Autonomous vehicles and their role in the future of cities, as well as the future of moving goods, are among the areas to be researched at a “one-of-a-kind” R&D facility to be opened by Ford Motor Company and the University of Michigan.
Designed to accelerate advanced, more equitable robotics and mobility, U-M’s Ford Motor Company Robotics Building, designed by HED, is a four-storey, US$75m (£54m), 134,000ft2 complex situated on the north campus.
As the new hub of the U-M Robotics Institute, its first three floors hold custom U-M research labs for robots that fly, walk, roll and augment the human body – as well as classrooms, offices and makerspaces.

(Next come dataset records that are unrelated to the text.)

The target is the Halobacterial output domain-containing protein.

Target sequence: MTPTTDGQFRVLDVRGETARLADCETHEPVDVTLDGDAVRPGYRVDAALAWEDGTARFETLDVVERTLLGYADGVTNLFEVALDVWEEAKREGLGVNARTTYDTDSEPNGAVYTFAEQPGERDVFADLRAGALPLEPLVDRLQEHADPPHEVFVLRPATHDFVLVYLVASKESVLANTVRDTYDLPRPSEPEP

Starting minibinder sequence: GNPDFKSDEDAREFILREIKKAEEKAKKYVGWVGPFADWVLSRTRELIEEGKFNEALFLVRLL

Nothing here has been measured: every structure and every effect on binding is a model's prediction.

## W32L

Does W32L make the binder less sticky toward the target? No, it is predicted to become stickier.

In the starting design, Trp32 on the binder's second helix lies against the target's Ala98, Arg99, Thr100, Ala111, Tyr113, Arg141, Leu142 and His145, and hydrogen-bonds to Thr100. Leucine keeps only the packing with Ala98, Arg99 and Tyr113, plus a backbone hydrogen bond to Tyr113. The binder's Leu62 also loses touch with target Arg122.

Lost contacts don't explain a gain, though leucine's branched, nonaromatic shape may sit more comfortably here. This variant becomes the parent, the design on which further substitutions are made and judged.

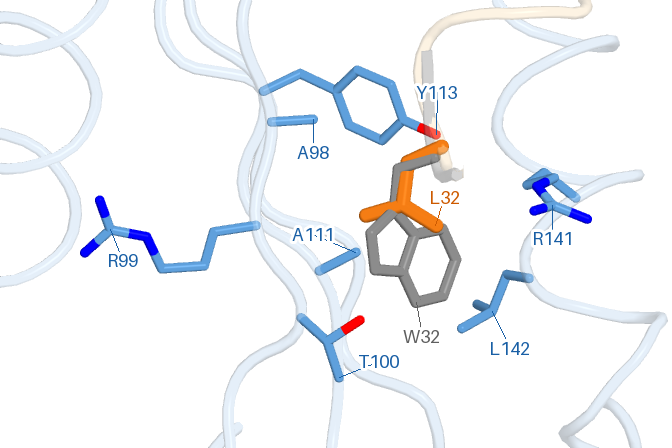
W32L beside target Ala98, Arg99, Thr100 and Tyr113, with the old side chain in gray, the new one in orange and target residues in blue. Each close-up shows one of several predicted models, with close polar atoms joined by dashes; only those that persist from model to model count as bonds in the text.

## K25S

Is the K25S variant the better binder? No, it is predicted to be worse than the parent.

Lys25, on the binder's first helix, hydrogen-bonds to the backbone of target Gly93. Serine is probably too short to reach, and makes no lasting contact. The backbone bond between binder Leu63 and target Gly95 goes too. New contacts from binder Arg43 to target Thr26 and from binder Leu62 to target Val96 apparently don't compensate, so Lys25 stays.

The fourth floor houses Ford’s first robotics and mobility research lab on a university campus, as well as 100 Ford researchers and engineers, bringing together U-M researchers from 23 different buildings and 10 top-10 programmes.

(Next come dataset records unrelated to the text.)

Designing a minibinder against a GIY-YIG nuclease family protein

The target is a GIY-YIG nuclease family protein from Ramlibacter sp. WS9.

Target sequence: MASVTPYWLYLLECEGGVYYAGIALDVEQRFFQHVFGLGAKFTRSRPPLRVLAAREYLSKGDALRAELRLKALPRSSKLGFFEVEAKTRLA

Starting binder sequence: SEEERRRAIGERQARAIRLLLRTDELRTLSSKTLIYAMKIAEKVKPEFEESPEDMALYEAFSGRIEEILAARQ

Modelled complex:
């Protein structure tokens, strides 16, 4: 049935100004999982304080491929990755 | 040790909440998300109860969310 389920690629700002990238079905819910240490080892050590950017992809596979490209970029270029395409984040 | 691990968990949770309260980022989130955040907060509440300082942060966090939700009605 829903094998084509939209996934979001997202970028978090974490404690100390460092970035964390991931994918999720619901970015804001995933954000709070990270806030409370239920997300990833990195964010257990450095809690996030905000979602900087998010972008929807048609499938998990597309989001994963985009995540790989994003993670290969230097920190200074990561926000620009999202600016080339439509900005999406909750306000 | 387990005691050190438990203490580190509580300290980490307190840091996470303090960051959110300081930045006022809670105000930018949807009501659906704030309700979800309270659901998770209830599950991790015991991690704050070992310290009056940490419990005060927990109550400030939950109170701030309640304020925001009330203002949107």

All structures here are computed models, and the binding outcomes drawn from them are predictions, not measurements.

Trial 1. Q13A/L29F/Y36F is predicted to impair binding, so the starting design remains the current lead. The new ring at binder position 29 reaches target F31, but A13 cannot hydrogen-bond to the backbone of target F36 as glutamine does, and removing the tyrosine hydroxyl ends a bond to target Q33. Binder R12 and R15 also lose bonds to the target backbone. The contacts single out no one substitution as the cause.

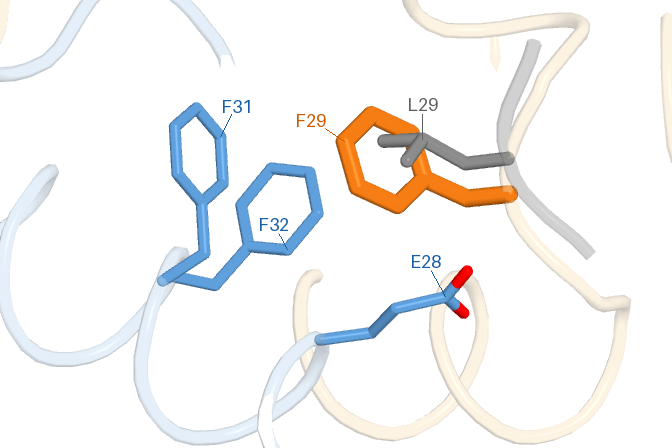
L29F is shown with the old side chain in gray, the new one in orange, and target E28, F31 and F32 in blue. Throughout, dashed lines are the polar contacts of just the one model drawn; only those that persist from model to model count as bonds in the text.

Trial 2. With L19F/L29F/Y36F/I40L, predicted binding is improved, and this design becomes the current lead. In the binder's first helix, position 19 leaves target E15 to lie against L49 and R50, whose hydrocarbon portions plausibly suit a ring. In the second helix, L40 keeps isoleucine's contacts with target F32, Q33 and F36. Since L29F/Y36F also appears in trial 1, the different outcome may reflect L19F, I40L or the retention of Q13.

With the new infrastructure, Ford engineers will explore how their upright Digit robots can work in human spaces while taking autonomous vehicles from robotic computer simulations to on-road testing at U-M’s Mcity proving ground.
According to Ford, the U-M Robotics Institute aims to advance human-centered robots – machines and systems that interact with people and move through society’s spaces, extending the human body and the process of human cognition.

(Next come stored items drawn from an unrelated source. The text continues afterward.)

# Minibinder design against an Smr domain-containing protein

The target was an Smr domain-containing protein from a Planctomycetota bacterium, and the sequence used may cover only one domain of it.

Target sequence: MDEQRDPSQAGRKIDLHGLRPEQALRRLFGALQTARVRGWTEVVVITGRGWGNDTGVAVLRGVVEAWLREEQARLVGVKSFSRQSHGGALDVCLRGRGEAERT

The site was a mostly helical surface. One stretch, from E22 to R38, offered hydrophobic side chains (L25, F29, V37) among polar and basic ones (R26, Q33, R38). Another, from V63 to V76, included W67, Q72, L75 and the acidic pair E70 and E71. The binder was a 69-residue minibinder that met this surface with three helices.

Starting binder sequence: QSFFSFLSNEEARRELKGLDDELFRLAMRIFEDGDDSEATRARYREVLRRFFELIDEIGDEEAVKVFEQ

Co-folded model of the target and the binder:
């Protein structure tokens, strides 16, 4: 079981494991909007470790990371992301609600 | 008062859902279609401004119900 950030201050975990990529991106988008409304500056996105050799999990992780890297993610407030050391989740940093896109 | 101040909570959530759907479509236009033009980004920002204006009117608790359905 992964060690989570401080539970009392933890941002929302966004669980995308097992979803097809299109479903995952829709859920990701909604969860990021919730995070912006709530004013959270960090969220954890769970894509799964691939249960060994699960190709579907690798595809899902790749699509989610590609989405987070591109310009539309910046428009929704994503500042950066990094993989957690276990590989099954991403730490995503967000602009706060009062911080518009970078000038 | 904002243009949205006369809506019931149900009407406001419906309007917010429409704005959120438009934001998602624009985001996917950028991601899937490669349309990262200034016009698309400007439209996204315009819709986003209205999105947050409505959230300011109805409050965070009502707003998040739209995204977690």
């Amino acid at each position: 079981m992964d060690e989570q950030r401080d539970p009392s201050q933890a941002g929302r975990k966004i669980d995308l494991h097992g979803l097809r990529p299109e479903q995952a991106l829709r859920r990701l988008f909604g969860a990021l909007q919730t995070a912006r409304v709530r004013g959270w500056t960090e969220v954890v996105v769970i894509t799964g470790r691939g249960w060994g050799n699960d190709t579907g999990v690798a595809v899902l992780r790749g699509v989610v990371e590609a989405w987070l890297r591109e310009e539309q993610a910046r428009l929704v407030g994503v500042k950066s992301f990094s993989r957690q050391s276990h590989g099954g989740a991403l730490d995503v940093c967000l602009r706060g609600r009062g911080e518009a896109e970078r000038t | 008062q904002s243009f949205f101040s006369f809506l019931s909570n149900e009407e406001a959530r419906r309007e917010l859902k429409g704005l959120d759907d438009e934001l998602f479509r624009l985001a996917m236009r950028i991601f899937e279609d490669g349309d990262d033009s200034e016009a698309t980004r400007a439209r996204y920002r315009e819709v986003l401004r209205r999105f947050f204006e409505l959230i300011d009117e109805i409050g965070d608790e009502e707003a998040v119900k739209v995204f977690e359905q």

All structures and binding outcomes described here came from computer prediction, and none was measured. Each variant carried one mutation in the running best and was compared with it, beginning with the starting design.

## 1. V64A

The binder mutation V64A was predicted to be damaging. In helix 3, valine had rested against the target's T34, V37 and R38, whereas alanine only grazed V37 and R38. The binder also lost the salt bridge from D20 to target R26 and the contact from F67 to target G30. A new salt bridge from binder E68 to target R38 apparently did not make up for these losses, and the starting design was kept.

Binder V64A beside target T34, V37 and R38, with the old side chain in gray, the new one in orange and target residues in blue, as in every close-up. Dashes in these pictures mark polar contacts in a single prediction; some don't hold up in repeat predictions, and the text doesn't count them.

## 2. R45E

New labs enabling this include a high-bay garage space for self-driving cars, located nearby the Mcity test facility, for evaluating connected and automated vehicles in simulated urban and suburban environments; and a three-storey fly zone to test drones and other autonomous aerial vehicles indoors, before moving to the adjacent outdoor M-Air research facility.
Ford said the facility is key to the company’s “transformed and modernised research and product development processes aimed at disrupting the transportation landscape”. Key research will focus on self-driving vehicles and their role in the future of cities, as well as the future of moving goods more efficiently, as the pandemic further fuels online retail growth.
Members of Ford’s autonomous vehicle team will work at the new facility, which incorporates purpose-built vehicles into a comprehensive and integrated autonomous vehicle operating system designed to enable choice, convenience and value for the movement of both people and goods.
“Autonomous vehicles have the opportunity to change the future of transportation and the way we move,” said Tony Lockwood, technical manager, autonomous vehicle research, Ford Motor Company.
“As this new technology rolls out, having our Ford team working on campus collaborating with the academic world will help us shorten the time it takes to move research projects to automotive engineering, unlocking the potential of autonomous vehicles.”
The Ford Robotics Building anchors the west end of the Michigan Avenue mobility testbed that begins in Detroit’s Corktown neighborhood and runs through Dearborn to Ann Arbor, where Ford and U-M are teaming with other organisations to experiment with potential mobility solutions for the future.
In collaboration with the state of Michigan and others, Ford and U-M are involved in developing a first-of-its-kind corridor for connected and autonomous vehicles that will continue the state’s mission to lead the development of smart infrastructure and future mobility.
A key goal of the initiative is to close long-standing gaps in access to public transit and transportation across southeast Michigan.